[Saved entries]
*** Begin section ***

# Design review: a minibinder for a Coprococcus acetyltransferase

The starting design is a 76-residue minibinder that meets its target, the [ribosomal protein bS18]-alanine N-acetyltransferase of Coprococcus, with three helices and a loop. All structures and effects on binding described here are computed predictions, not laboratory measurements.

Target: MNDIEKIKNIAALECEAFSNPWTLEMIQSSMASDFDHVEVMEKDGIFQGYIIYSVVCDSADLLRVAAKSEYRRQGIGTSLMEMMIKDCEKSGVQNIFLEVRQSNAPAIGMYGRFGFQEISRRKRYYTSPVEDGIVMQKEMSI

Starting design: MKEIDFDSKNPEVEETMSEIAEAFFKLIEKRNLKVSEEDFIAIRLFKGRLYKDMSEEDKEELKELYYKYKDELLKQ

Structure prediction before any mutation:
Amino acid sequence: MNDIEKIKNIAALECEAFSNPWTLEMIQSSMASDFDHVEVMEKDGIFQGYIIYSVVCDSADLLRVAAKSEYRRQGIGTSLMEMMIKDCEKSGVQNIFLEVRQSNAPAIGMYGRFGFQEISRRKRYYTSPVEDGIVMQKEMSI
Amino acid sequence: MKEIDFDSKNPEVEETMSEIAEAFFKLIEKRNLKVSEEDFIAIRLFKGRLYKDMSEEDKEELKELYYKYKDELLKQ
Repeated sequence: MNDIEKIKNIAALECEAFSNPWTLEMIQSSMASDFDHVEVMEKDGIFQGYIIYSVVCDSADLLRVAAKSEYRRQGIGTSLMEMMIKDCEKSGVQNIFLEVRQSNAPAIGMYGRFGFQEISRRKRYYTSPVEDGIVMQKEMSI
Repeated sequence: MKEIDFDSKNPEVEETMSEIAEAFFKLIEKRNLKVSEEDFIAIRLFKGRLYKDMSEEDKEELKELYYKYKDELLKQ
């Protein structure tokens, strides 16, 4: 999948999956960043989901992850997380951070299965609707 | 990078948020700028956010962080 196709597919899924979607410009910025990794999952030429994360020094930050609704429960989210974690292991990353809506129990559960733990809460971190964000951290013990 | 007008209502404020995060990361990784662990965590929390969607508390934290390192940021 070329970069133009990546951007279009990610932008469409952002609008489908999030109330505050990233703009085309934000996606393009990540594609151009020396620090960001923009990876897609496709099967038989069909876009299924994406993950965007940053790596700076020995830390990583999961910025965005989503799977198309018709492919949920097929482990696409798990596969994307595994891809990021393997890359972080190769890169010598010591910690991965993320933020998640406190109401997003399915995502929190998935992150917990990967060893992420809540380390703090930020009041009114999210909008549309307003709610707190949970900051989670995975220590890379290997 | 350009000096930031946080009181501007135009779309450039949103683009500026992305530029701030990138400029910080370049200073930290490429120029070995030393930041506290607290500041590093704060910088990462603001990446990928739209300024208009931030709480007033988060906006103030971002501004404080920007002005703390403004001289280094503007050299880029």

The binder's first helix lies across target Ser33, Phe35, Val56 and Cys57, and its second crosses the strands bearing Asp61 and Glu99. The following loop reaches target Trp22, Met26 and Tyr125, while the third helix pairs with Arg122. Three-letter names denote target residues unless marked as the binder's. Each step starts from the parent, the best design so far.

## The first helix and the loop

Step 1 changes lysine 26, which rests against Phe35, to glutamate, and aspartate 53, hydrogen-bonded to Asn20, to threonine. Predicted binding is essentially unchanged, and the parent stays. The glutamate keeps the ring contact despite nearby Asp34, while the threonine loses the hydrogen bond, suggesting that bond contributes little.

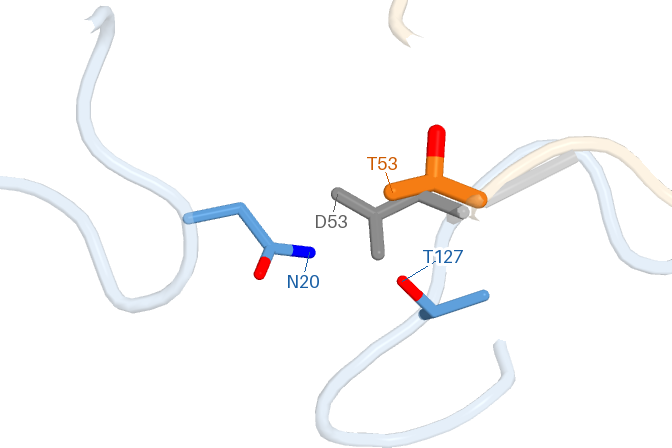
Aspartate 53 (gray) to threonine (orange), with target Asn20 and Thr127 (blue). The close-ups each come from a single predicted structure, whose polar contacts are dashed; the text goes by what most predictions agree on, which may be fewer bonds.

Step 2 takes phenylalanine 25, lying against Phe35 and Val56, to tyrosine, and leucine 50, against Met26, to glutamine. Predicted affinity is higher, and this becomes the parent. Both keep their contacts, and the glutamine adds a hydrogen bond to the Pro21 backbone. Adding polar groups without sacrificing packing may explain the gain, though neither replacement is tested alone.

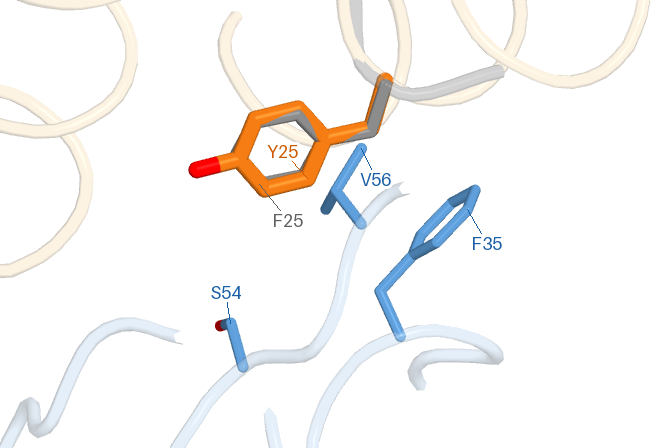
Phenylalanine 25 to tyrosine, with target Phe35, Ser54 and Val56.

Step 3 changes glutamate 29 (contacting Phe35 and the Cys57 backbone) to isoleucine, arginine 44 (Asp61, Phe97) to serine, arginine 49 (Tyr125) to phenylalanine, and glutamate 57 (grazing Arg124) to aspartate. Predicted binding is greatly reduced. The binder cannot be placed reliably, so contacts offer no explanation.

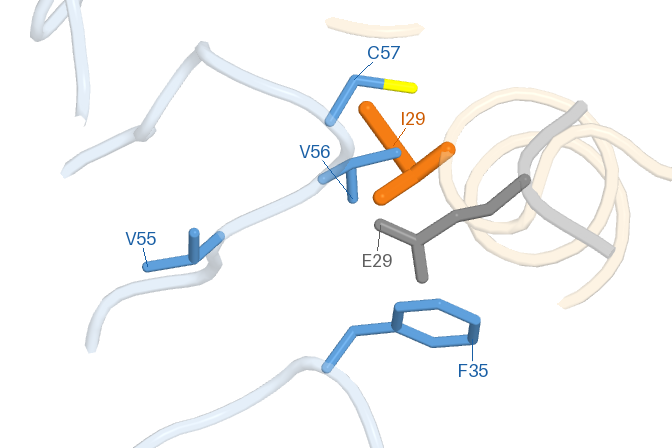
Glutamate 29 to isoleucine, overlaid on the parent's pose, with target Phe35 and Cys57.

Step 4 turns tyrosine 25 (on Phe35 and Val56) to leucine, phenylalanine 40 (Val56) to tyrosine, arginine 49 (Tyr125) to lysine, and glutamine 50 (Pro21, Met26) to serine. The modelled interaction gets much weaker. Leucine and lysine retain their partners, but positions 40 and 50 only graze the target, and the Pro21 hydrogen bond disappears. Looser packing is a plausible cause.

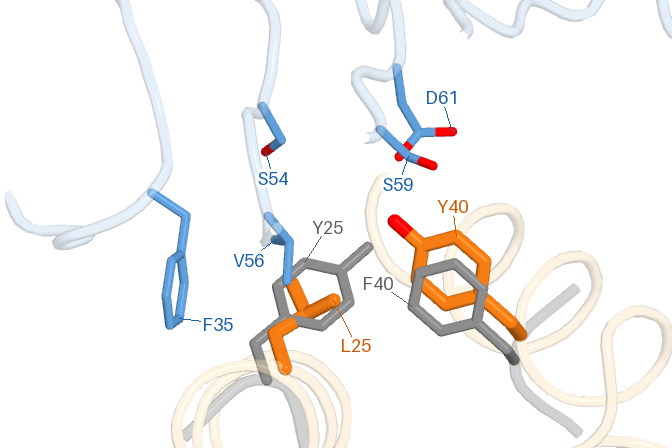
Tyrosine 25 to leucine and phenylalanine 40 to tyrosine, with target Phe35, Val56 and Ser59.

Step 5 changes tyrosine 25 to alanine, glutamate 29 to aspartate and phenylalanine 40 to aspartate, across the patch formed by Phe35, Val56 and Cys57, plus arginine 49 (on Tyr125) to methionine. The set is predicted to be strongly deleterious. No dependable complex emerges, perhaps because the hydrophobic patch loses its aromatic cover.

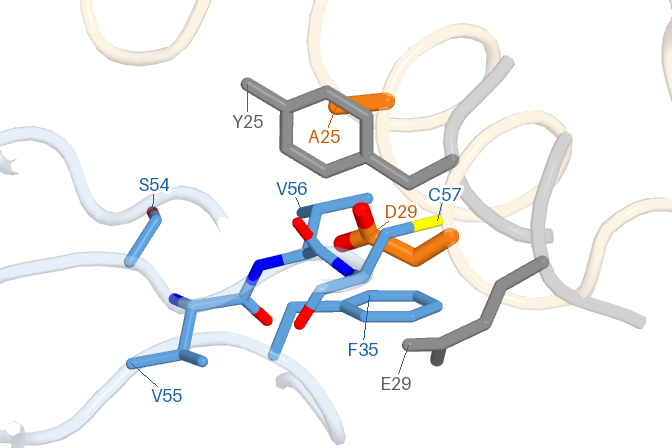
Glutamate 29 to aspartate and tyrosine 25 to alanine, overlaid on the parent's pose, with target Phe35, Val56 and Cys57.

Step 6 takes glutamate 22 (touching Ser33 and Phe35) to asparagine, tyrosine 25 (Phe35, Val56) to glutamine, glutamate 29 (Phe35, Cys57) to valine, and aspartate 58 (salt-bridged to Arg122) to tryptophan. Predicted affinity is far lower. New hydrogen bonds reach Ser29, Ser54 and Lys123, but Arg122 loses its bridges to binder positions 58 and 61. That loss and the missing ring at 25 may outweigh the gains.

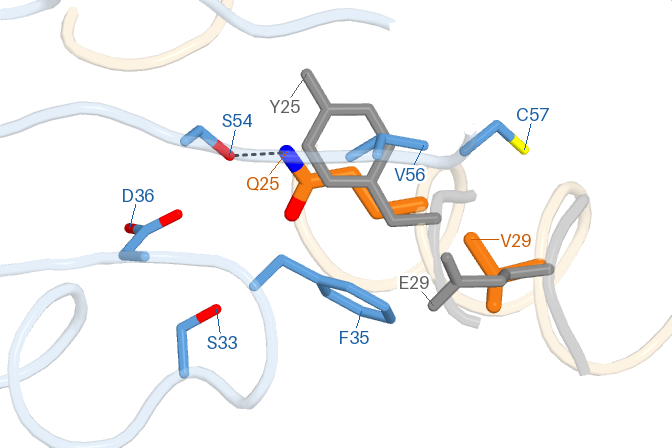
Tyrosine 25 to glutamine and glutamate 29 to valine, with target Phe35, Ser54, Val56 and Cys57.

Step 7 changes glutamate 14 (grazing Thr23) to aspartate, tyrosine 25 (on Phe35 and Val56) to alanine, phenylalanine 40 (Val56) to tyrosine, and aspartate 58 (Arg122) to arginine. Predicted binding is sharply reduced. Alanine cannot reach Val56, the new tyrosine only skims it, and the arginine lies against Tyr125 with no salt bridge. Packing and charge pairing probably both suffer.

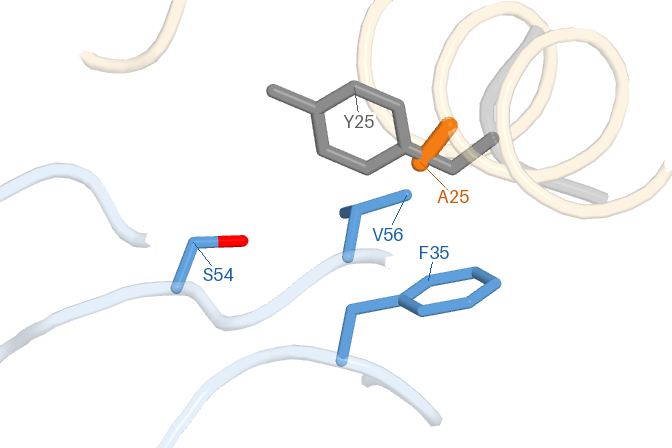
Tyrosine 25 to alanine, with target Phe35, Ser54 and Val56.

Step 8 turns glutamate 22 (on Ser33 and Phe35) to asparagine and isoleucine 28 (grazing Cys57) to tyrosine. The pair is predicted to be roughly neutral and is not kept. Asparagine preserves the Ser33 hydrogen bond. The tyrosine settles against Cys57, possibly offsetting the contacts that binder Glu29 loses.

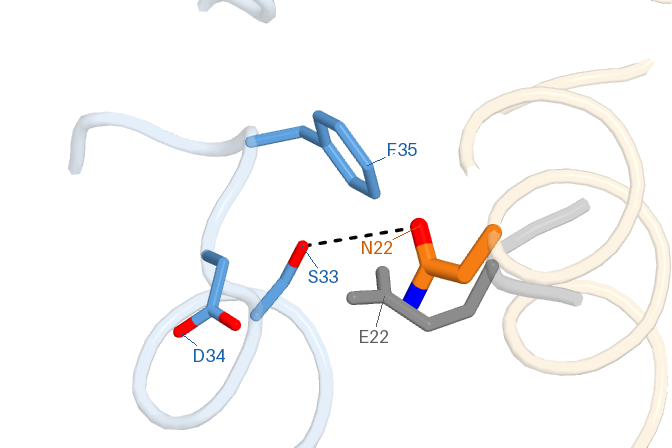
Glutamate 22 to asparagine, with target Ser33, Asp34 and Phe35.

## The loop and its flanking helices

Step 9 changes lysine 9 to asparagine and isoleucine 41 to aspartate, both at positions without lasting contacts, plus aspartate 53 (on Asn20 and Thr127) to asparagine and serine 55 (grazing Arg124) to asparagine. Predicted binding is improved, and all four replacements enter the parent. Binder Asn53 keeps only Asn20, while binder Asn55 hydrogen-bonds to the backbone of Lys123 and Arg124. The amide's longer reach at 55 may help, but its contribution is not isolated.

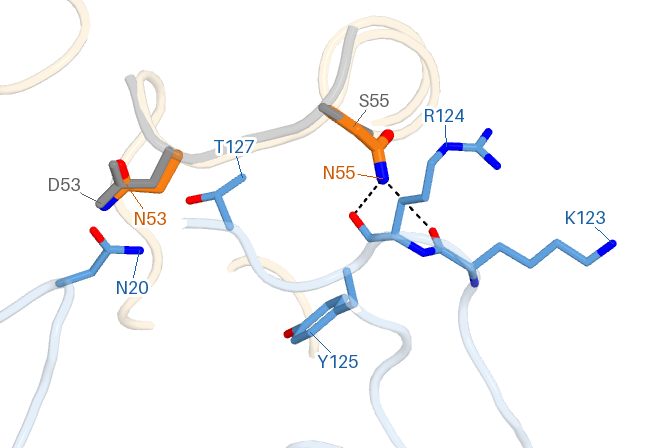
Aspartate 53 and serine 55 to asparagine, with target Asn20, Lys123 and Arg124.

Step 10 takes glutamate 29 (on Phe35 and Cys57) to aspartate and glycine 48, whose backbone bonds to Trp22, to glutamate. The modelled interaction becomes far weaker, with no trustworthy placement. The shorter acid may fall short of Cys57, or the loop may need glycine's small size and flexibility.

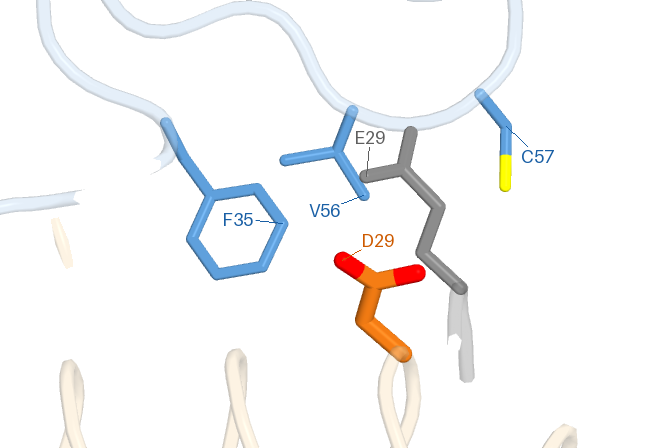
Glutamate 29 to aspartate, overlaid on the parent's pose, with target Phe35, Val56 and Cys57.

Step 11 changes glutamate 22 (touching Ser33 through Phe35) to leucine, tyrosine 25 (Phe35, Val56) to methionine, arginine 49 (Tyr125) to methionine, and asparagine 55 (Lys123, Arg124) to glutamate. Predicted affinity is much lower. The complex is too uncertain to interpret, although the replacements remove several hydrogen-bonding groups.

*** End section ***

» WORK REQUEST
Report every line of the data above that contains the string "MKEIDFDSKNPEVEETMSEIAEAFFKLIEKRNLKVSEEDFIAIRLFKGRLYKDMSEEDKEELKELYYKYKDELLKQ" by copying it in full.

» ANSWER TO THIS EXERCISE
Starting design: MKEIDFDSKNPEVEETMSEIAEAFFKLIEKRNLKVSEEDFIAIRLFKGRLYKDMSEEDKEELKELYYKYKDELLKQ
Amino acid sequence: MKEIDFDSKNPEVEETMSEIAEAFFKLIEKRNLKVSEEDFIAIRLFKGRLYKDMSEEDKEELKELYYKYKDELLKQ
Repeated sequence: MKEIDFDSKNPEVEETMSEIAEAFFKLIEKRNLKVSEEDFIAIRLFKGRLYKDMSEEDKEELKELYYKYKDELLKQ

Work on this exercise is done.